== PROBLEM STATEMENT ==
Please retype, word for word, the line containing "Thr99 touched the" and every line after it through the end of the records, leaving out all pictures.

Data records

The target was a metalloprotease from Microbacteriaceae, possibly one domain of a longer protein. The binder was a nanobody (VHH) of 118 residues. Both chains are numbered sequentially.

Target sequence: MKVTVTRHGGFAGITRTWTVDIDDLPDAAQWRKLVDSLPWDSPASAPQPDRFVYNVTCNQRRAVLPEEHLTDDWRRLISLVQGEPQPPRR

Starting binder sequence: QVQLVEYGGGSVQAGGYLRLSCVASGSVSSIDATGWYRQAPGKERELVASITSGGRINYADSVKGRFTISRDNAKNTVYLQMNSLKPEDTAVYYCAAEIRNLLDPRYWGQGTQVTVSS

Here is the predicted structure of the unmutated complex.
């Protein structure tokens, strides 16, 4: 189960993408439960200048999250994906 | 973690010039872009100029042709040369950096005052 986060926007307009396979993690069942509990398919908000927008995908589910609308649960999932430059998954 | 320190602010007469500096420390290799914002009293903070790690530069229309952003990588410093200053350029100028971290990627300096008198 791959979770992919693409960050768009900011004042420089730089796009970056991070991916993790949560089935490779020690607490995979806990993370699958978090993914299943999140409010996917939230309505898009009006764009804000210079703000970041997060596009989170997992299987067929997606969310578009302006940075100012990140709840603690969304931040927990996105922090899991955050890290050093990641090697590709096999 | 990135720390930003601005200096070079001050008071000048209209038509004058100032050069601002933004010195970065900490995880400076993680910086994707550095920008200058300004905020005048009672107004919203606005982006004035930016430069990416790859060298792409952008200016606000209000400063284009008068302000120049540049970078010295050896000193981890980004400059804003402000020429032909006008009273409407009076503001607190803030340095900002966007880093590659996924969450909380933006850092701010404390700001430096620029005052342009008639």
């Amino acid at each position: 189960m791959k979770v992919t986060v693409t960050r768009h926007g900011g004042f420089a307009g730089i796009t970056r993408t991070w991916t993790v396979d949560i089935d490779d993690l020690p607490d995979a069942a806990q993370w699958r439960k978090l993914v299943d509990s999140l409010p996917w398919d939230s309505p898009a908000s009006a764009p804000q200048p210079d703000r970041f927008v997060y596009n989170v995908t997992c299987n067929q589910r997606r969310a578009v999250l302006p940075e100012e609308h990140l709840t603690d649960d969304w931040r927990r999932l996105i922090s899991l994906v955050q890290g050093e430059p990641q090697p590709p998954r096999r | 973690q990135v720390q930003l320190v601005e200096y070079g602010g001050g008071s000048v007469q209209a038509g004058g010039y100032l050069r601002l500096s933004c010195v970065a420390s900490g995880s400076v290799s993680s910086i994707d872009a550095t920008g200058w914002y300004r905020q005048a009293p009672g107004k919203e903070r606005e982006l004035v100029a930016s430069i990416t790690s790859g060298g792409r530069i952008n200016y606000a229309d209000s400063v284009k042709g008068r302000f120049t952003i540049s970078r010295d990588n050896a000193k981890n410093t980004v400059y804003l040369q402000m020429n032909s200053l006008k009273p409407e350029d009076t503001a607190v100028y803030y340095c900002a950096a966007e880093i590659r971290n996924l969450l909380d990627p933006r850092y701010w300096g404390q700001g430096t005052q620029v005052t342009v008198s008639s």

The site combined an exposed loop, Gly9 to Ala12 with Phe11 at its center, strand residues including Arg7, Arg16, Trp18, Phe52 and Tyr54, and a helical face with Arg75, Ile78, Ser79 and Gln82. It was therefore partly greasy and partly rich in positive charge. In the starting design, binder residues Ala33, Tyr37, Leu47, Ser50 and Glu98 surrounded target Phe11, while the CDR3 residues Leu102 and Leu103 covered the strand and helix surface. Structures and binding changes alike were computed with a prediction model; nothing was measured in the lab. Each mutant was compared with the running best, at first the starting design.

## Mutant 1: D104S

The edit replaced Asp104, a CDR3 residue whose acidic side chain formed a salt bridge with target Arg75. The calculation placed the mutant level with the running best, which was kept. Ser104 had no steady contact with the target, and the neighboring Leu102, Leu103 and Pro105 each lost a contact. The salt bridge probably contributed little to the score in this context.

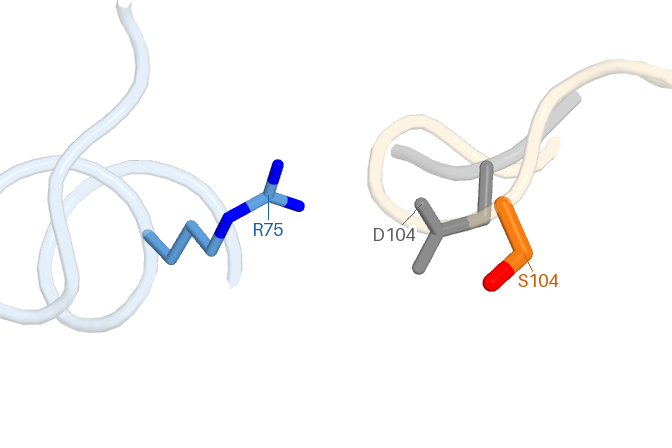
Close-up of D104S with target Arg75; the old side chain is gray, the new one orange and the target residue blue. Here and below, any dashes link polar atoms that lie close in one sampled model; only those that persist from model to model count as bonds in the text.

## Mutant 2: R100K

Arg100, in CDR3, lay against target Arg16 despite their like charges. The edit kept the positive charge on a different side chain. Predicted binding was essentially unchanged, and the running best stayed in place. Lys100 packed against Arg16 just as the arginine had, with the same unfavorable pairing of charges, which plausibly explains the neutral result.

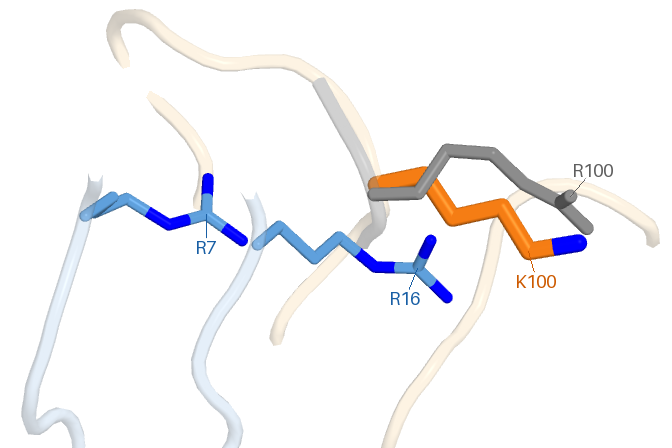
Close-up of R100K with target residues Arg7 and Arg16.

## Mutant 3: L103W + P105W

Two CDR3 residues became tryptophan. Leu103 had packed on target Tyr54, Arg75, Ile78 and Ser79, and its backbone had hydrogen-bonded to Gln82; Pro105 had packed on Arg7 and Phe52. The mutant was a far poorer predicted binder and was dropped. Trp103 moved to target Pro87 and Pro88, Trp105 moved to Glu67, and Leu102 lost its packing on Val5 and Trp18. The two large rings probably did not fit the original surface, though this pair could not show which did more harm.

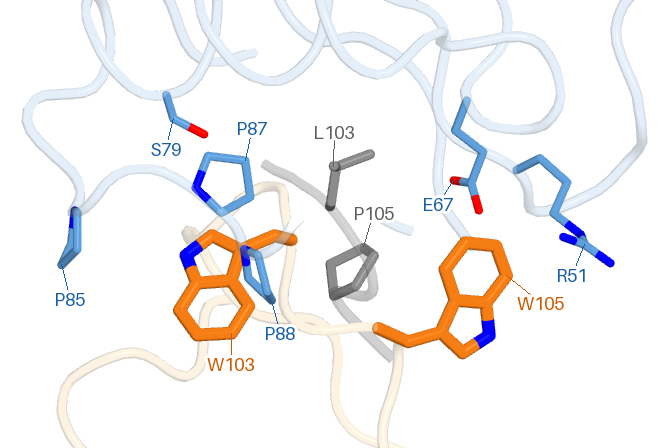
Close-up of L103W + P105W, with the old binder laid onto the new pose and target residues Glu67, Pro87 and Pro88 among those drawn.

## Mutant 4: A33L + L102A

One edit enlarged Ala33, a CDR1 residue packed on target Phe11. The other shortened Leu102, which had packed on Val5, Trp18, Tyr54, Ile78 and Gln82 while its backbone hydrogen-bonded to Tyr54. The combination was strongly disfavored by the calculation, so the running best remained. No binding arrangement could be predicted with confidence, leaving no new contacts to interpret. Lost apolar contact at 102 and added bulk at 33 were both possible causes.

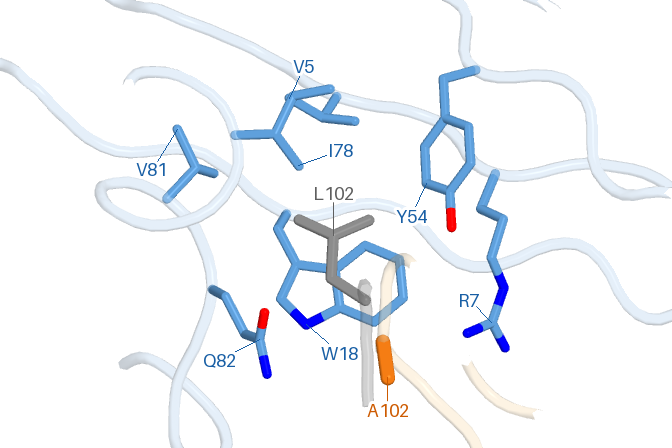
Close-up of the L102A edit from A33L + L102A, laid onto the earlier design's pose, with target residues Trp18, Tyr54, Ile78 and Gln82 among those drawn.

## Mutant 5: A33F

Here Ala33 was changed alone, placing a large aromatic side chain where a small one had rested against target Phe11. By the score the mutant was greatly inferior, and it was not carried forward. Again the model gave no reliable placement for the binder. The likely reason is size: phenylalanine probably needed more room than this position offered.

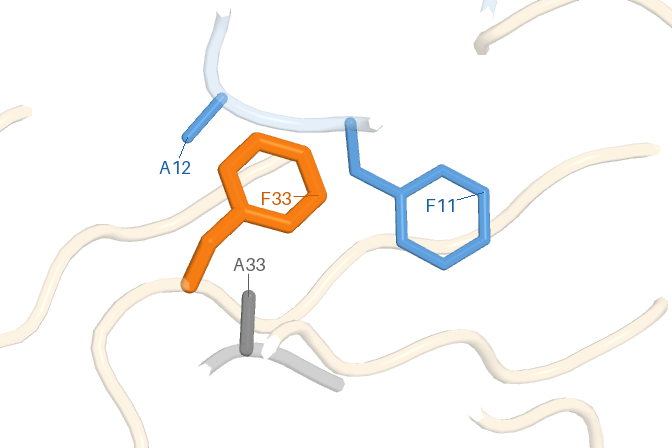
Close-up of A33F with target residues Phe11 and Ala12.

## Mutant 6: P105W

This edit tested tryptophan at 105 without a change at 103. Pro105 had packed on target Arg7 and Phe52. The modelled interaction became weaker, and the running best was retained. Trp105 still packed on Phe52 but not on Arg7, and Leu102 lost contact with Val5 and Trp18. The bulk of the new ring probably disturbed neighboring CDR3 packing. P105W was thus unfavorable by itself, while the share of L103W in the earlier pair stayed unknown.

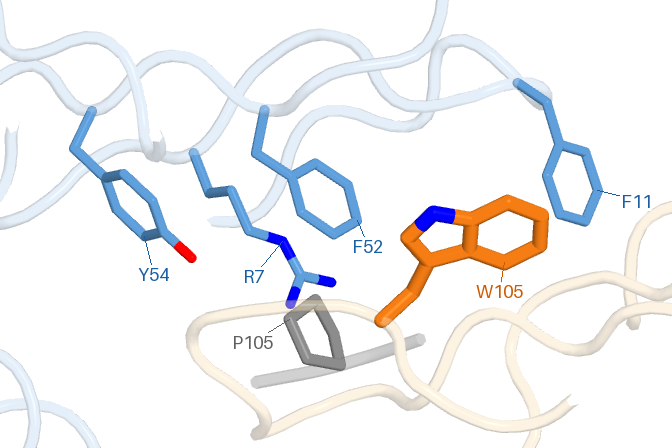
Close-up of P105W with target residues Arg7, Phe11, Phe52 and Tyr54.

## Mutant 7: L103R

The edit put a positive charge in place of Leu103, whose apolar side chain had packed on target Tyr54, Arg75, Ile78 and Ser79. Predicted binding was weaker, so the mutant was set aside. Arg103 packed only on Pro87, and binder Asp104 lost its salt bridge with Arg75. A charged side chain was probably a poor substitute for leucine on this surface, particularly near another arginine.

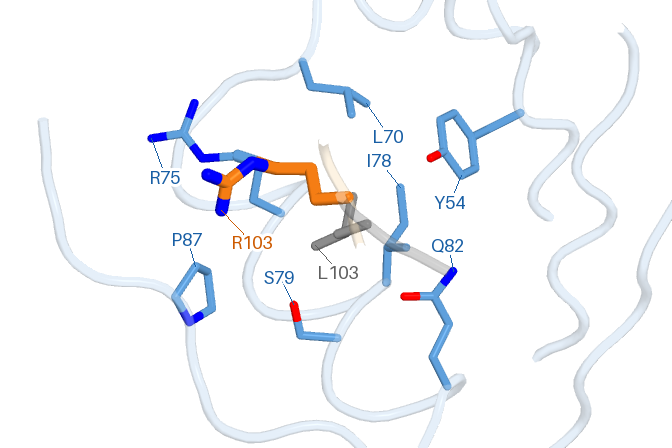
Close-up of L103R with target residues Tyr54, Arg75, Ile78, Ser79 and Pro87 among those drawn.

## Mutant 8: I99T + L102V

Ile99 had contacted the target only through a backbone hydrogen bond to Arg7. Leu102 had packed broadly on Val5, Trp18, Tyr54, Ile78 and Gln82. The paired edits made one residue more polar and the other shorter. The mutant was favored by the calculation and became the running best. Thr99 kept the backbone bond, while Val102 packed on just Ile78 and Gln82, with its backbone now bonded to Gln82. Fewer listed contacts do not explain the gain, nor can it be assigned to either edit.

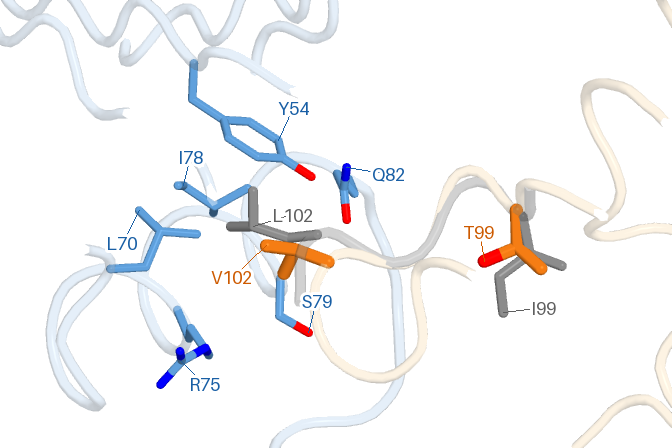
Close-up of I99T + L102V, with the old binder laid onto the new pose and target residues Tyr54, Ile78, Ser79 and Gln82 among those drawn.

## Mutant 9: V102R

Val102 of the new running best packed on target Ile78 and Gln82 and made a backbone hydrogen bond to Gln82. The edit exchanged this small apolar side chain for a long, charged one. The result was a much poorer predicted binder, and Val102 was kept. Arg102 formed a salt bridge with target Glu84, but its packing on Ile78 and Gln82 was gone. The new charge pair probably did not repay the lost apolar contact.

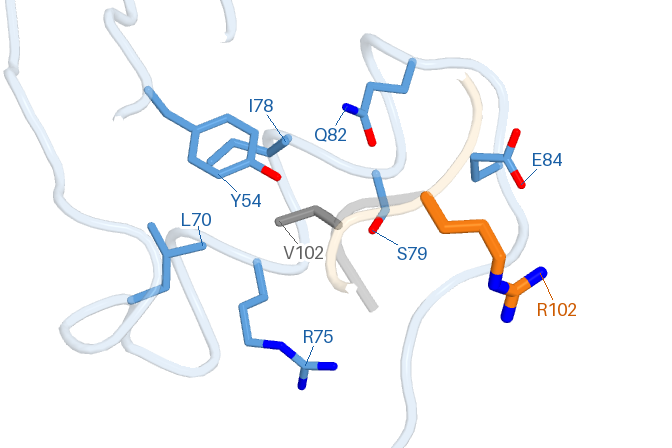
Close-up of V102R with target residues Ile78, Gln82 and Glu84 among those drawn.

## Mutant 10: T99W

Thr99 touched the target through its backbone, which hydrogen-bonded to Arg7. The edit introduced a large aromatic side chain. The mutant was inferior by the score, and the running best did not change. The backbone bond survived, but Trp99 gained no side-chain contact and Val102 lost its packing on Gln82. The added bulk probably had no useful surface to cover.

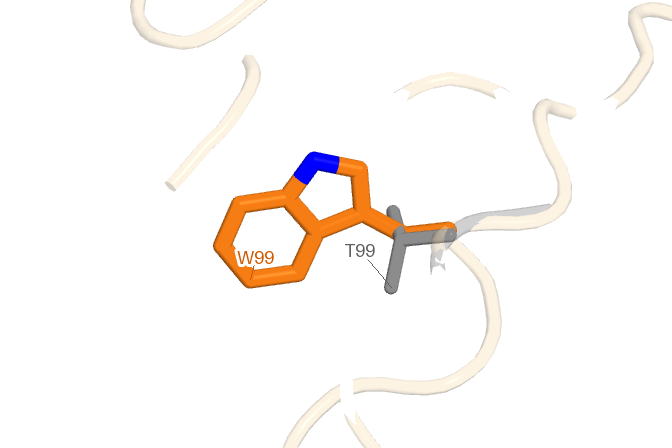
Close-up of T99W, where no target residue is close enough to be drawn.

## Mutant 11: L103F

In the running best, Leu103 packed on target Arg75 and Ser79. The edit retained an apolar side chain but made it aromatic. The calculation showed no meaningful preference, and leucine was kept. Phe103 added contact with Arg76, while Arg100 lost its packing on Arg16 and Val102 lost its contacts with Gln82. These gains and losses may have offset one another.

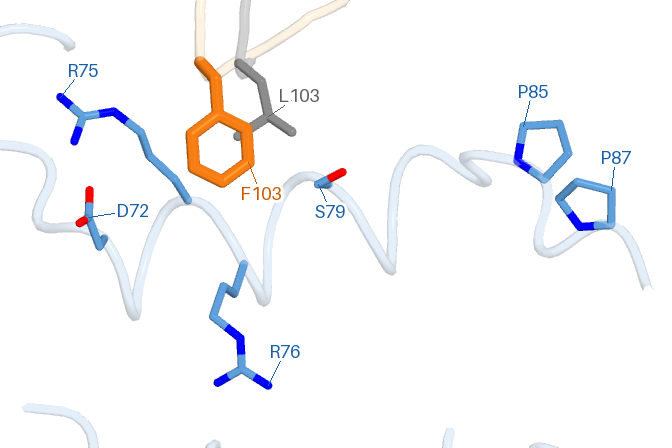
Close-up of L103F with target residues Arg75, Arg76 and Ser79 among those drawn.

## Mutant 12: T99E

== SOLUTION TO THIS TASK ==
Thr99 touched the target through its backbone, which hydrogen-bonded to Arg7. The edit introduced a large aromatic side chain. The mutant was inferior by the score, and the running best did not change. The backbone bond survived, but Trp99 gained no side-chain contact and Val102 lost its packing on Gln82. The added bulk probably had no useful surface to cover.

Close-up of T99W, where no target residue is close enough to be drawn.

## Mutant 11: L103F

In the running best, Leu103 packed on target Arg75 and Ser79. The edit retained an apolar side chain but made it aromatic. The calculation showed no meaningful preference, and leucine was kept. Phe103 added contact with Arg76, while Arg100 lost its packing on Arg16 and Val102 lost its contacts with Gln82. These gains and losses may have offset one another.

Close-up of L103F with target residues Arg75, Arg76 and Ser79 among those drawn.

## Mutant 12: T99E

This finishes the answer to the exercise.